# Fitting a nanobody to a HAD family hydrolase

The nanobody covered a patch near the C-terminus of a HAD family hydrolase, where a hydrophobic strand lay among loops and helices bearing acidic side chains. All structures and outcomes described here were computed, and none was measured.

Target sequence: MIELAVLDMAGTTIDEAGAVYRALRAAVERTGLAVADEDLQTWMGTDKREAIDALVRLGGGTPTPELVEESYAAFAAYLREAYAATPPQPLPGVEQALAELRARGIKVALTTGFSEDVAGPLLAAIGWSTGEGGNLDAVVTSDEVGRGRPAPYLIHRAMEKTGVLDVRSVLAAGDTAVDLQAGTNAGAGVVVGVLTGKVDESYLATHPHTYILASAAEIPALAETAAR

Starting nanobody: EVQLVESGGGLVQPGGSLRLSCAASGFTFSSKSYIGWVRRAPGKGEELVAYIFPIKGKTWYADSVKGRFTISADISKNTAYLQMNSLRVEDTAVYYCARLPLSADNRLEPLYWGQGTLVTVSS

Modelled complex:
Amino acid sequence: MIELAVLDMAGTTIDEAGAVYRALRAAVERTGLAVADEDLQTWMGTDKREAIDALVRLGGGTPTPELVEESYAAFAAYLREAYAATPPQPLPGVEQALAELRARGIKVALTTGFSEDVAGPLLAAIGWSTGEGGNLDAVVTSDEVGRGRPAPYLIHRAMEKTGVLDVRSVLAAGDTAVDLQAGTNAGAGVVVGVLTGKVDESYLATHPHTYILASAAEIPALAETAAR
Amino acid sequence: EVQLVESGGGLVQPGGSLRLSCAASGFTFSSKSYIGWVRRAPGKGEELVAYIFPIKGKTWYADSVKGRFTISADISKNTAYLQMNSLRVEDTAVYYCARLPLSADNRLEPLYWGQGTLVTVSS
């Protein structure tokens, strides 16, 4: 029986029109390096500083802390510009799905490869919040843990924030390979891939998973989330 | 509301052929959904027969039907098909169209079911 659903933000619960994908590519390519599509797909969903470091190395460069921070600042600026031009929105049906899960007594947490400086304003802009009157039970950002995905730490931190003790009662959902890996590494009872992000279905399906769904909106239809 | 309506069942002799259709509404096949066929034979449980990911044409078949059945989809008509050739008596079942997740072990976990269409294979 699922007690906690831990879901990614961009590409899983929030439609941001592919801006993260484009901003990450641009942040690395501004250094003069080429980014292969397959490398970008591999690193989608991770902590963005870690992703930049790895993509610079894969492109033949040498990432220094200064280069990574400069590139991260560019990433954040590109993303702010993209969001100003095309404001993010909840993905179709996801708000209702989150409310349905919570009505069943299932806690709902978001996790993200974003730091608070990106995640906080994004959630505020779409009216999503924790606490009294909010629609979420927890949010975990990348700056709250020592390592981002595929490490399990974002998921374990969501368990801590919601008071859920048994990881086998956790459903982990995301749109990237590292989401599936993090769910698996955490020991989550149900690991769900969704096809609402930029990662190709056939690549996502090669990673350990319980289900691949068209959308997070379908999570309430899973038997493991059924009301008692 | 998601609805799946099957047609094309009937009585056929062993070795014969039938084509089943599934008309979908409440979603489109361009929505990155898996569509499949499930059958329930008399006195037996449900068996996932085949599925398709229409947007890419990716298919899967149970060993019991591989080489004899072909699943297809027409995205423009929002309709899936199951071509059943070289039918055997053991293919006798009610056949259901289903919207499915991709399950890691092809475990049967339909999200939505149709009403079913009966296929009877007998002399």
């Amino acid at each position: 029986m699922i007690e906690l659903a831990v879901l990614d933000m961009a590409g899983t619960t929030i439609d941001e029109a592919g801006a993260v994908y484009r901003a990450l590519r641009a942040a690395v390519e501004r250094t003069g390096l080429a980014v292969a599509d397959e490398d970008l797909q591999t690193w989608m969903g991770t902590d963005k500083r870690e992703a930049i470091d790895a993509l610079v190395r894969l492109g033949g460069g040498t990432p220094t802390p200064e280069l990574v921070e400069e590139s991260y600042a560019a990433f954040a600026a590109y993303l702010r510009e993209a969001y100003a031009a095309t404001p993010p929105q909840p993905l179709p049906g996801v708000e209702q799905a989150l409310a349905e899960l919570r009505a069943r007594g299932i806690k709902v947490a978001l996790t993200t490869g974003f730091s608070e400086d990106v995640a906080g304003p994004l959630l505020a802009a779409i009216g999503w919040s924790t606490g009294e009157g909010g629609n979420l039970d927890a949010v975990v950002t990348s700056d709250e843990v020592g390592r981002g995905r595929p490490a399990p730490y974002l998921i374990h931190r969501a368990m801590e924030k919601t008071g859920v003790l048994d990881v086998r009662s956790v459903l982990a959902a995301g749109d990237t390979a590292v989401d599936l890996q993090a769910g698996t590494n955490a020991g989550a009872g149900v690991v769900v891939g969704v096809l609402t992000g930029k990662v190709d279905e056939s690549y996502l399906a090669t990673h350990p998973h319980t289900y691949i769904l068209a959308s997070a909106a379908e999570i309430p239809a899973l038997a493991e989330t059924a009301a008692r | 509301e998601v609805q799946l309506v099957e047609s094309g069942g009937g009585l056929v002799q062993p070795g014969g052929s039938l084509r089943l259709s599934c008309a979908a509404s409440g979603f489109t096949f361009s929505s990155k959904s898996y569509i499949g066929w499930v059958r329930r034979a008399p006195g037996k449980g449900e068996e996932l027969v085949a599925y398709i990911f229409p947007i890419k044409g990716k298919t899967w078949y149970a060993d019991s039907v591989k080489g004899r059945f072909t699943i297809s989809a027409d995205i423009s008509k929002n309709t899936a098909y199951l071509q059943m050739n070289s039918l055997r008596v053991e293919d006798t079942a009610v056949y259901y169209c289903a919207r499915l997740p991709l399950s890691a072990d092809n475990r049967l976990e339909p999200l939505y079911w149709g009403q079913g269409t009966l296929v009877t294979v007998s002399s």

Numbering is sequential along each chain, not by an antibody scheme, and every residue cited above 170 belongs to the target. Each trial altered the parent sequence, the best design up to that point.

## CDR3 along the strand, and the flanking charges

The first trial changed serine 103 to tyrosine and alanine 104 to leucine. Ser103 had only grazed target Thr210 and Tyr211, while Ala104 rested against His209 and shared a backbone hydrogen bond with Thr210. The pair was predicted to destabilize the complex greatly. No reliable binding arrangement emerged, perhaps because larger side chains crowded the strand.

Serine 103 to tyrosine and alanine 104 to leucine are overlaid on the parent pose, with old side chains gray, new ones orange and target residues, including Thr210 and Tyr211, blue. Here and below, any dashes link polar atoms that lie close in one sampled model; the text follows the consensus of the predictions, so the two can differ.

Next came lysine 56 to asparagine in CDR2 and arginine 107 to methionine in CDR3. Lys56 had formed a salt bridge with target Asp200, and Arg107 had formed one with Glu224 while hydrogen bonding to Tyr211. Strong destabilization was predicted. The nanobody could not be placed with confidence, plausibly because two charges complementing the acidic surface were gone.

===============

**Aim of the exercise**
Wherever the string "along" turns up in the material, copy the whole line.

**Worked solution**
Numbering is sequential along each chain, not by an antibody scheme, and every residue cited above 170 belongs to the target. Each trial altered the parent sequence, the best design up to that point.
## CDR3 along the strand, and the flanking charges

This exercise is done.